Module for experiments with Perfect Hashing Crossproduct Algorithm

class netbench.classification.algorithms.phca.PHCA(verbose=True)

Bases: netbench.classification.algorithms.bclassification.BClassification

Perfect Hashing Crossproduct Algorithm.

classify(packetheader)

Classify packet by the algorithm. Return the list containing a highest priority rule that given packet matches (or empty list if it matches no rule)

packetheader: Instance of the PacketHeader class.

load_ruleset(ruleset, remove_spoilers=8)
Load rules and generate nodetable (table of weights of graph nodes used for perfect hashing)
report_memory()
Print detailed info about algorithm memory requirements.
netbench.classification.algorithms.phca.acyclic(graph)

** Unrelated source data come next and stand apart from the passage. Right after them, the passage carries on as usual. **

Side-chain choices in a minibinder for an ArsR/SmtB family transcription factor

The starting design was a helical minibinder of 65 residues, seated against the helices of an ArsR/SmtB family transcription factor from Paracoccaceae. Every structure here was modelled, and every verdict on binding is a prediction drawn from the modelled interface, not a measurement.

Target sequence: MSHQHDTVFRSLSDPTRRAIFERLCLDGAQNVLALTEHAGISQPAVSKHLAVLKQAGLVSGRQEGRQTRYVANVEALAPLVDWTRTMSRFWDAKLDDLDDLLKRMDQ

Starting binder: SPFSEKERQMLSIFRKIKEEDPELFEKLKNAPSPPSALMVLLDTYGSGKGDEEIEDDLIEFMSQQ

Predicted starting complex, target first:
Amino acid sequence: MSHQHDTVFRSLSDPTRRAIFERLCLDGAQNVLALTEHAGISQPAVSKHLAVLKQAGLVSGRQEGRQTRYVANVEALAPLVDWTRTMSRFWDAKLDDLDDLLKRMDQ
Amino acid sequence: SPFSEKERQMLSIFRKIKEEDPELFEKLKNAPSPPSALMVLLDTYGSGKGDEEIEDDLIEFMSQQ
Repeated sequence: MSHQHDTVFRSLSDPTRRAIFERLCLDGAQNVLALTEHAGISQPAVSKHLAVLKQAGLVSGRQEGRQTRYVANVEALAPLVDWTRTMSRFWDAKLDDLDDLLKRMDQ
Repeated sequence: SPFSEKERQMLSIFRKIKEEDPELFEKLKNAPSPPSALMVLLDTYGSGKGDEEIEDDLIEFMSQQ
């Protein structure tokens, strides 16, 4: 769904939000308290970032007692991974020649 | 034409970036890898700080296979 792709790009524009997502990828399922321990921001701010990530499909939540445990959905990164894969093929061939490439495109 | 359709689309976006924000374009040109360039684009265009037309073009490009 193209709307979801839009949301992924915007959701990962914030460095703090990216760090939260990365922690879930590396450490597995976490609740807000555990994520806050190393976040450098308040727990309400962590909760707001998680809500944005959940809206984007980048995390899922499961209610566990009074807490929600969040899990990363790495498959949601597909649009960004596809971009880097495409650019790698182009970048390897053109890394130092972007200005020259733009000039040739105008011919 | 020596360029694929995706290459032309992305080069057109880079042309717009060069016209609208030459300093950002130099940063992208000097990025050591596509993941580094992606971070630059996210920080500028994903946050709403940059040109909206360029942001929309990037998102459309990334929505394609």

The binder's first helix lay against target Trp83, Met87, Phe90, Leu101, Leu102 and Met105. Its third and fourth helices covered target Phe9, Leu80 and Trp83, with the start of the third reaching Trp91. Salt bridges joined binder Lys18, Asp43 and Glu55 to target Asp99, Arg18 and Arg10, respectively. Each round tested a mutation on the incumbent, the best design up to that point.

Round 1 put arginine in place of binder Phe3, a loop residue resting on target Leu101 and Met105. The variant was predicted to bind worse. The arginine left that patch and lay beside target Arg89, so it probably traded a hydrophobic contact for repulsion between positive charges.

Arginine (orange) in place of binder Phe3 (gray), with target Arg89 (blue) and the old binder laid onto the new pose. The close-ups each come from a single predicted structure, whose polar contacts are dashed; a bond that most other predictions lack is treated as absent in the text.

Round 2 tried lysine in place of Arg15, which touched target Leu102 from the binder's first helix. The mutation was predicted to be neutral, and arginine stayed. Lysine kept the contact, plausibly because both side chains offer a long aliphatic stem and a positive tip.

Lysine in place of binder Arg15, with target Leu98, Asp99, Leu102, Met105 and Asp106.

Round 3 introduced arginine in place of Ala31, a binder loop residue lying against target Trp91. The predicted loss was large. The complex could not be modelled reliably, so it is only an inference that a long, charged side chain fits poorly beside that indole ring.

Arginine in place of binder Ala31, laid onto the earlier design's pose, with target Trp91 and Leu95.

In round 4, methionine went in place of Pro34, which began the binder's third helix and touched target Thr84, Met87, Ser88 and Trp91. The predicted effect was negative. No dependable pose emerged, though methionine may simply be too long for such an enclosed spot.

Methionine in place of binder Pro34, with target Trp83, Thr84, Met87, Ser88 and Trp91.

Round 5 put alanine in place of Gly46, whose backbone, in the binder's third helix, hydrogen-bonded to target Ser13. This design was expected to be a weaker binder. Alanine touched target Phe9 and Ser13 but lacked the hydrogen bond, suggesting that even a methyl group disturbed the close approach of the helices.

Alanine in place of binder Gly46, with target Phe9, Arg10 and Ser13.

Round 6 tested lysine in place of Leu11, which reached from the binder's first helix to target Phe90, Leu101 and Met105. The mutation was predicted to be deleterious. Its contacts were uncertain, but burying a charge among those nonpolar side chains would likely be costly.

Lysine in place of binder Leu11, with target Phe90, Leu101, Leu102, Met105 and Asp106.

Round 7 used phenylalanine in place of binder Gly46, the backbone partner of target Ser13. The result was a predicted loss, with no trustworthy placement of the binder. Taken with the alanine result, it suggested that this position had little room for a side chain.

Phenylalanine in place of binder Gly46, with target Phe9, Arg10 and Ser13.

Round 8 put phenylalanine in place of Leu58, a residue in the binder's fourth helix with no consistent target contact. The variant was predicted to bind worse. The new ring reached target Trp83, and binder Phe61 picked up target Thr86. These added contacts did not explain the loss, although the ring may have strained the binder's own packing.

Returns True, if given graph is acyclic.

graph: It must be undirected graph given as list of lists of connected nodes and edge weights (weights are ignored):

[[(node1,weight1),(node2,weight2),...],...]

The mspcca Module

Module for experiments with combined classification algorithms

class netbench.classification.algorithms.mspcca.MSPCCA(subset_count=3, remove_spoilers=8, colors=8)

Bases: netbench.classification.algorithms.bclassification.BClassification

Multi-subset Crossproduct + Prefix Coloring Classification Algorithm.

classify(packetheader)
Classify single packet.
load_ruleset(ruleset)
report_memory()
Print detailed info about algorithm memory requirements.